Extracted data entries
<<<<

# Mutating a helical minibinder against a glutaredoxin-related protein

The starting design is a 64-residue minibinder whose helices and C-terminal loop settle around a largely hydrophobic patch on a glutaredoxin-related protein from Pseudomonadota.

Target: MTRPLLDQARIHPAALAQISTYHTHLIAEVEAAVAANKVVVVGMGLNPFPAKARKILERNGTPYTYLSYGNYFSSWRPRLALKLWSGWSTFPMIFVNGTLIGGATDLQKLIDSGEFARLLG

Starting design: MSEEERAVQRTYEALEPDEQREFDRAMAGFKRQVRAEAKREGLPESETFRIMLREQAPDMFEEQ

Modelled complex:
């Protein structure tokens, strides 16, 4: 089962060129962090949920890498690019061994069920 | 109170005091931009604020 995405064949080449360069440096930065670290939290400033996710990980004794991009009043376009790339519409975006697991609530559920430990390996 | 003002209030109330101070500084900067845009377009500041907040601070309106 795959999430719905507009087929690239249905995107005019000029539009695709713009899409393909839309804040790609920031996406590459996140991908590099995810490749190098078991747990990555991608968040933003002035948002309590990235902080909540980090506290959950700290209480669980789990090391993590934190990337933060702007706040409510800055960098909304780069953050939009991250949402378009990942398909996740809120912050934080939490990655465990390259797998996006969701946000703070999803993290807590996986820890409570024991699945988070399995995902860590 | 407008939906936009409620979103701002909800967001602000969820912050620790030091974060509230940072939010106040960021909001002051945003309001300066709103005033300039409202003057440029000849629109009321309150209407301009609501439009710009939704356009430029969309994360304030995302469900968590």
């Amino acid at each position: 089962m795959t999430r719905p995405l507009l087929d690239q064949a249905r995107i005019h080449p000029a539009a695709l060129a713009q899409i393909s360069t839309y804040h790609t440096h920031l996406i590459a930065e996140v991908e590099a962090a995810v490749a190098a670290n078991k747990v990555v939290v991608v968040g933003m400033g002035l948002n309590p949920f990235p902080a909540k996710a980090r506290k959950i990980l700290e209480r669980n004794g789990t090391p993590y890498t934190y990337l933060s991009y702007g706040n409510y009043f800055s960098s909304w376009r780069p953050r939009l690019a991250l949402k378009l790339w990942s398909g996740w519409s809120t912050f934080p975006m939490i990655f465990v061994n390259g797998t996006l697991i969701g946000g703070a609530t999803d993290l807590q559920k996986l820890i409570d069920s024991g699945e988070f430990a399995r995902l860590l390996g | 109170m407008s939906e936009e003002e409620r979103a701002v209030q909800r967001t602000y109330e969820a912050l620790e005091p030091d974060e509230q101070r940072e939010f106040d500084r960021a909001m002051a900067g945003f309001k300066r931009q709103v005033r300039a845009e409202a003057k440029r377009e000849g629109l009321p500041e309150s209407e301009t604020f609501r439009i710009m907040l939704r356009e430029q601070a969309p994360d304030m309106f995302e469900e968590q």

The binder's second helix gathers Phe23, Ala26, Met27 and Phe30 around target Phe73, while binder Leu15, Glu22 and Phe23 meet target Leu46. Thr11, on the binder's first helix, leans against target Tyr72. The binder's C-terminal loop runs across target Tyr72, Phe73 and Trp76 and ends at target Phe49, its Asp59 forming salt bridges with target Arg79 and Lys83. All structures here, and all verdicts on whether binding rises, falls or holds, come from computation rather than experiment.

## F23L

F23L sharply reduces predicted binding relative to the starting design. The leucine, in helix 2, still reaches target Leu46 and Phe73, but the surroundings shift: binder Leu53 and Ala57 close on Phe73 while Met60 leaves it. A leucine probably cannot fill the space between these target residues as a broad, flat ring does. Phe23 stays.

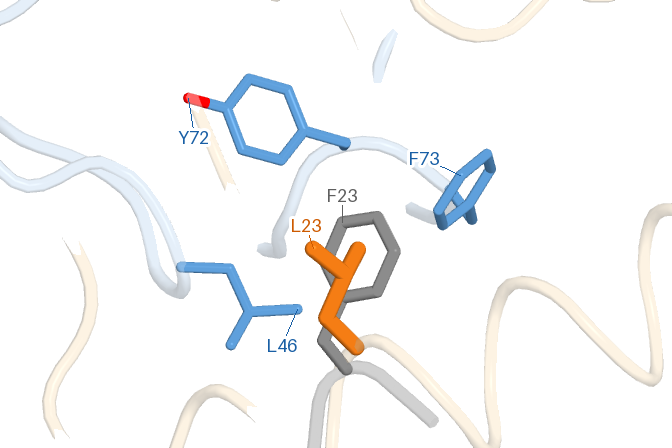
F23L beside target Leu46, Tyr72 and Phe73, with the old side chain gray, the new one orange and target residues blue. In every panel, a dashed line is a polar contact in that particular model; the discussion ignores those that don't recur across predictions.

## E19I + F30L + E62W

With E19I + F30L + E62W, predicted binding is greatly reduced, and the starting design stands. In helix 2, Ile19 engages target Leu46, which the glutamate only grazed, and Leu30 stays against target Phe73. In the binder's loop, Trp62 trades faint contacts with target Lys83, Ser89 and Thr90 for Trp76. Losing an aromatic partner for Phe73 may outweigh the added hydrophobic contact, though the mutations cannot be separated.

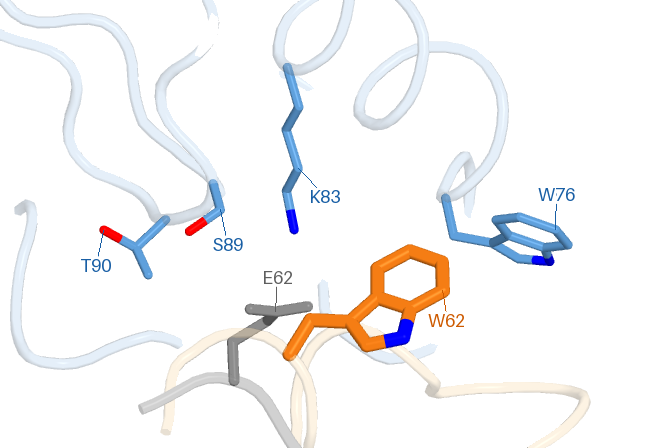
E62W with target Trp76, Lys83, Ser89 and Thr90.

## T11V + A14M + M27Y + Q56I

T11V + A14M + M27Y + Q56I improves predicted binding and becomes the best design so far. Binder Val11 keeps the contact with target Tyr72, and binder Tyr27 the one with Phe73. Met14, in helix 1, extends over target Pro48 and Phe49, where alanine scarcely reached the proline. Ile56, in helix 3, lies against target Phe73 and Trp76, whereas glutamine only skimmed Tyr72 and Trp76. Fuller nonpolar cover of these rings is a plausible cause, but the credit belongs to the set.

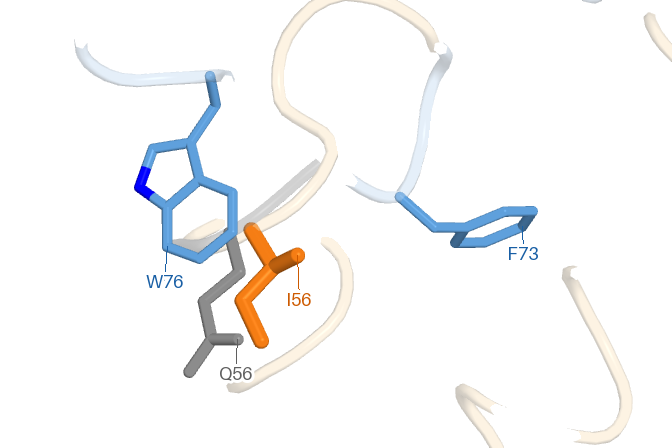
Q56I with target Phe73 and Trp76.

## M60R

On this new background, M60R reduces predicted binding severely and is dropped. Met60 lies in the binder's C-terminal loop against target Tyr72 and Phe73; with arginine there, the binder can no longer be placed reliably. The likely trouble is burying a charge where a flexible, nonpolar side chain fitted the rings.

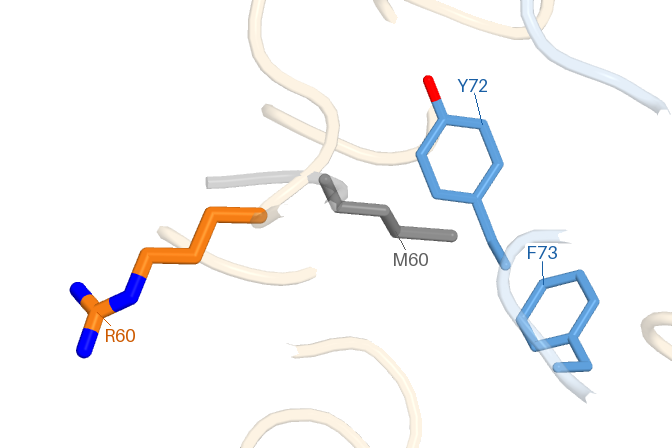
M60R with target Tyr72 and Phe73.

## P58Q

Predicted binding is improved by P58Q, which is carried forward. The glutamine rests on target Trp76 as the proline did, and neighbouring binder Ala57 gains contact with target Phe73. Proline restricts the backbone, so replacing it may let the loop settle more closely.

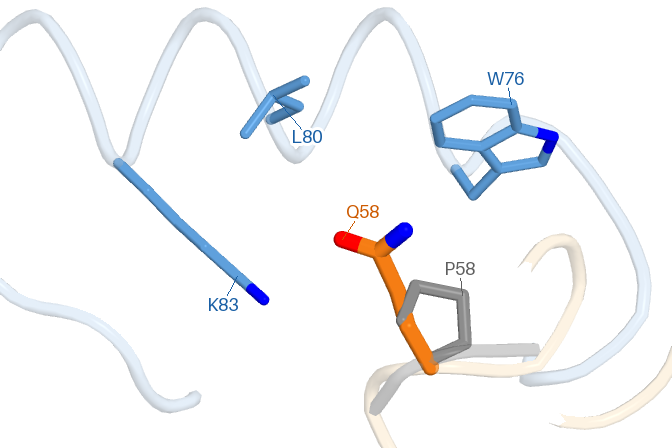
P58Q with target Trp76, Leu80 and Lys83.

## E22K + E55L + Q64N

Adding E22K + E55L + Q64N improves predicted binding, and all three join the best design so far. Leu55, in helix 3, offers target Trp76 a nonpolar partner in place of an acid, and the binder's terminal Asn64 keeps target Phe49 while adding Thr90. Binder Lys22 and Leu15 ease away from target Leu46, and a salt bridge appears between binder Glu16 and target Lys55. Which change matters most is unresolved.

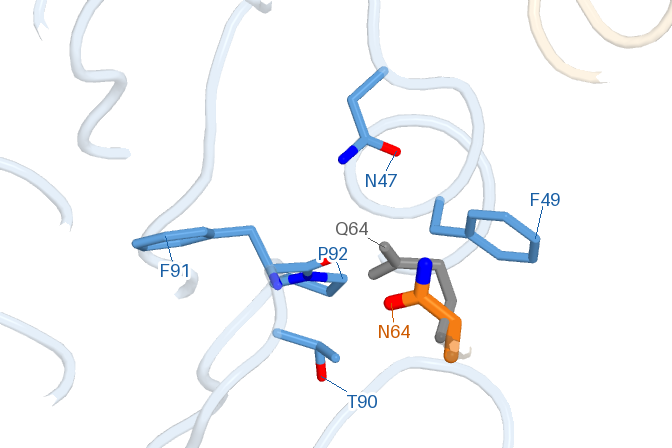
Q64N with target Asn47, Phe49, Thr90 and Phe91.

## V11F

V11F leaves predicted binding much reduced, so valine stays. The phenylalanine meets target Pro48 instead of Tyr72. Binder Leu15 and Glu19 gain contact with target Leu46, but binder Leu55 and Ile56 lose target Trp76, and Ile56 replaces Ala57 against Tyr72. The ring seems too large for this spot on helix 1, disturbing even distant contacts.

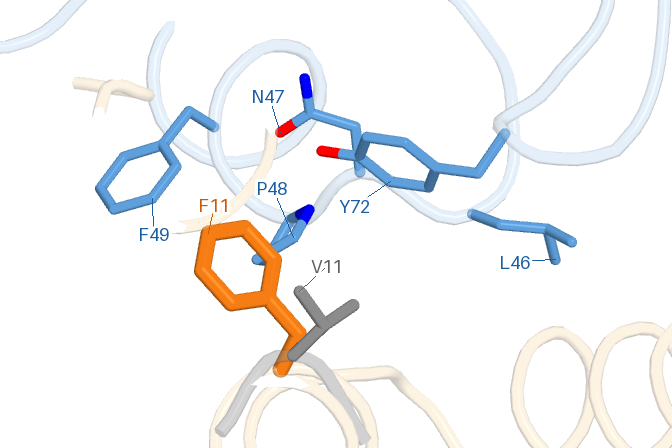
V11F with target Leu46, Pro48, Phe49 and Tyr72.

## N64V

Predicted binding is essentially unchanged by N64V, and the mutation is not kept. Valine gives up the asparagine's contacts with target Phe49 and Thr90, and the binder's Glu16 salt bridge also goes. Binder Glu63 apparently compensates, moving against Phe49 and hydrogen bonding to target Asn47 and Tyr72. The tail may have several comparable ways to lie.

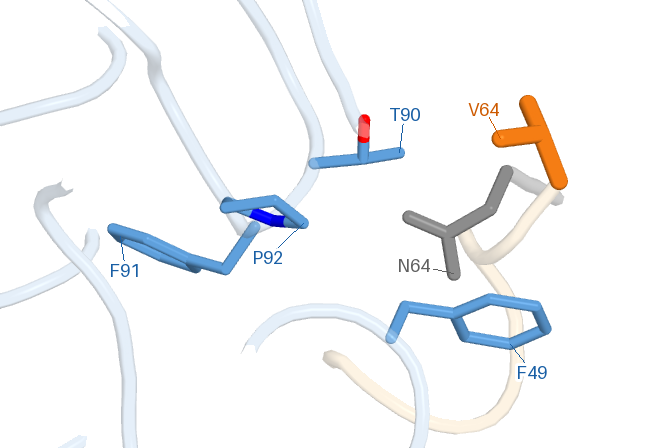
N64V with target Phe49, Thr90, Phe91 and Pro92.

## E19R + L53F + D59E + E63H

>>>>

**TASK INSTRUCTIONS:**
Every line in the records above with the string "chain" in it should be shown.

**ANSWER BOX:**
F23L beside target Leu46, Tyr72 and Phe73, with the old side chain gray, the new one orange and target residues blue. In every panel, a dashed line is a polar contact in that particular model; the discussion ignores those that don't recur across predictions.
On this new background, M60R reduces predicted binding severely and is dropped. Met60 lies in the binder's C-terminal loop against target Tyr72 and Phe73; with arginine there, the binder can no longer be placed reliably. The likely trouble is burying a charge where a flexible, nonpolar side chain fitted the rings.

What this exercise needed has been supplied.